Khloe, 12, loves drawing, writing and especially reading — in second grade, she was already reading at a sixth-grade level. But she only goes to school one day a week for two hours. The district said she needed shorter school days last year when Khloe threw a desk and fought with students in outbursts her mother attributes to a failure to support her needs. Khloe, who has been diagnosed with autism, ADHD and an anxiety disorder, had no individualized education plan for her disability when she returned to in-person learning after the pandemic.

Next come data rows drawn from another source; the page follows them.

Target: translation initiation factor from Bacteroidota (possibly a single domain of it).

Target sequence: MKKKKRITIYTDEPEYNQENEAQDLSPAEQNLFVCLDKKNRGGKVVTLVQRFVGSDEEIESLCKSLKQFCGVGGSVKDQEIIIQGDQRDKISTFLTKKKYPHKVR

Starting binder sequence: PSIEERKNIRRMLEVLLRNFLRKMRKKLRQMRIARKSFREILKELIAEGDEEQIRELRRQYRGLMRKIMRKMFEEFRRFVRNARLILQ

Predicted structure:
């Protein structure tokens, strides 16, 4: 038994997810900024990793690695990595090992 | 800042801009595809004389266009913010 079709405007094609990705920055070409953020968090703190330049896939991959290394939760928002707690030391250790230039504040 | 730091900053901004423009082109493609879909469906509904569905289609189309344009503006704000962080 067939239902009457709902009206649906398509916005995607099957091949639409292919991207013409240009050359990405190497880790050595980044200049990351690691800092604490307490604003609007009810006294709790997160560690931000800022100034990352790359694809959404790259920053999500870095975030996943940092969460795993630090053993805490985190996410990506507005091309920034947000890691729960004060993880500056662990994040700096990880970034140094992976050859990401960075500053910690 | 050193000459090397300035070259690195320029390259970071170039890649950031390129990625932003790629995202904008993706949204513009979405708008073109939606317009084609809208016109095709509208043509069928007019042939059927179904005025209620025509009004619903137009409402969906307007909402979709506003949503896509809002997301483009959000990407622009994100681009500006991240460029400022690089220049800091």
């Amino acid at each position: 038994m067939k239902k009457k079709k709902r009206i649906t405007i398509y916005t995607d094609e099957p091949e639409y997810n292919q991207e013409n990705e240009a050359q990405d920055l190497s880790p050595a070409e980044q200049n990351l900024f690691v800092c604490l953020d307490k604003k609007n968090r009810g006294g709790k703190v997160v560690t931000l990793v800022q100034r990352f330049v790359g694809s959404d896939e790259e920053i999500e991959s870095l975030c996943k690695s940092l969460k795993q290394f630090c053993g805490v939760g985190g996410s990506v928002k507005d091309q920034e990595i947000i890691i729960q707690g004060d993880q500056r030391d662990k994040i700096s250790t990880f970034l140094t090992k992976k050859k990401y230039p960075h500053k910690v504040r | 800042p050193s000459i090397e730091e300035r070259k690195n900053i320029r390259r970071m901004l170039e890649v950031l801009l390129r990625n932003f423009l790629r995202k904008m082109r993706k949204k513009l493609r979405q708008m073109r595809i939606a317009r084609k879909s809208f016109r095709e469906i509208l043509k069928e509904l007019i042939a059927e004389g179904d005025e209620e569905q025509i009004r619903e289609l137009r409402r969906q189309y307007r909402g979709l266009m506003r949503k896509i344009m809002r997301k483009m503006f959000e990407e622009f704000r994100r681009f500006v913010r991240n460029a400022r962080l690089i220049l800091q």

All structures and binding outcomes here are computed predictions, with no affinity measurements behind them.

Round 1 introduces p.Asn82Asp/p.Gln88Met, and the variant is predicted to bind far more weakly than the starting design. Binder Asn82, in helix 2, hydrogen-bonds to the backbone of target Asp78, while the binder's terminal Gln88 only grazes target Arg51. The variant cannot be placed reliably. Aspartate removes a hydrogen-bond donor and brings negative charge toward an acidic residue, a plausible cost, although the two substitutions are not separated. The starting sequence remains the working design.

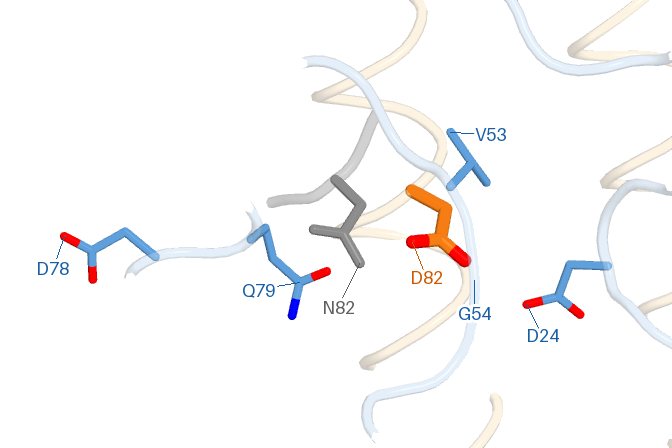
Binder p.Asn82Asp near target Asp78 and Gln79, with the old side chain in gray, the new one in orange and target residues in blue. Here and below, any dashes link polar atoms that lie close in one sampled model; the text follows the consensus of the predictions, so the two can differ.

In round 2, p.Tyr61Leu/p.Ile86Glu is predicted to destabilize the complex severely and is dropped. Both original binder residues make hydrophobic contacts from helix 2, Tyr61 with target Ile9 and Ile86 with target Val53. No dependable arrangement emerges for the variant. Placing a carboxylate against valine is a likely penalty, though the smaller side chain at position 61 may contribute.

Not being able to attend school regularly has saddened Khloe, stunted her education and isolated her from her peers, her mother says. It has also upended her family’s life. Her mother, Alyssa Warne, had to quit her job for a time in order to stay home with her. She described the fight to get her daughter back in the classroom as exhausting, stressful and sad.
“She just wants a friend,” Alyssa Warne said. “It’s not asking much to send your kid to school for at least one whole day.”
Across the country, advocates say, schools are removing students with disabilities from the classroom, often in response to challenging behavior, by sending them home or cutting back on the days they’re allowed to attend.
Schools say the move can be necessary to keep students and teachers safe and prevent disturbances. But parents and advocates argue the shortened days, often referred to as informal removals, amount to discrimination and violations of students’ civil rights. Under federal law, it is illegal to bar a child from receiving the same education as their peers based on conditions stemming from their disability.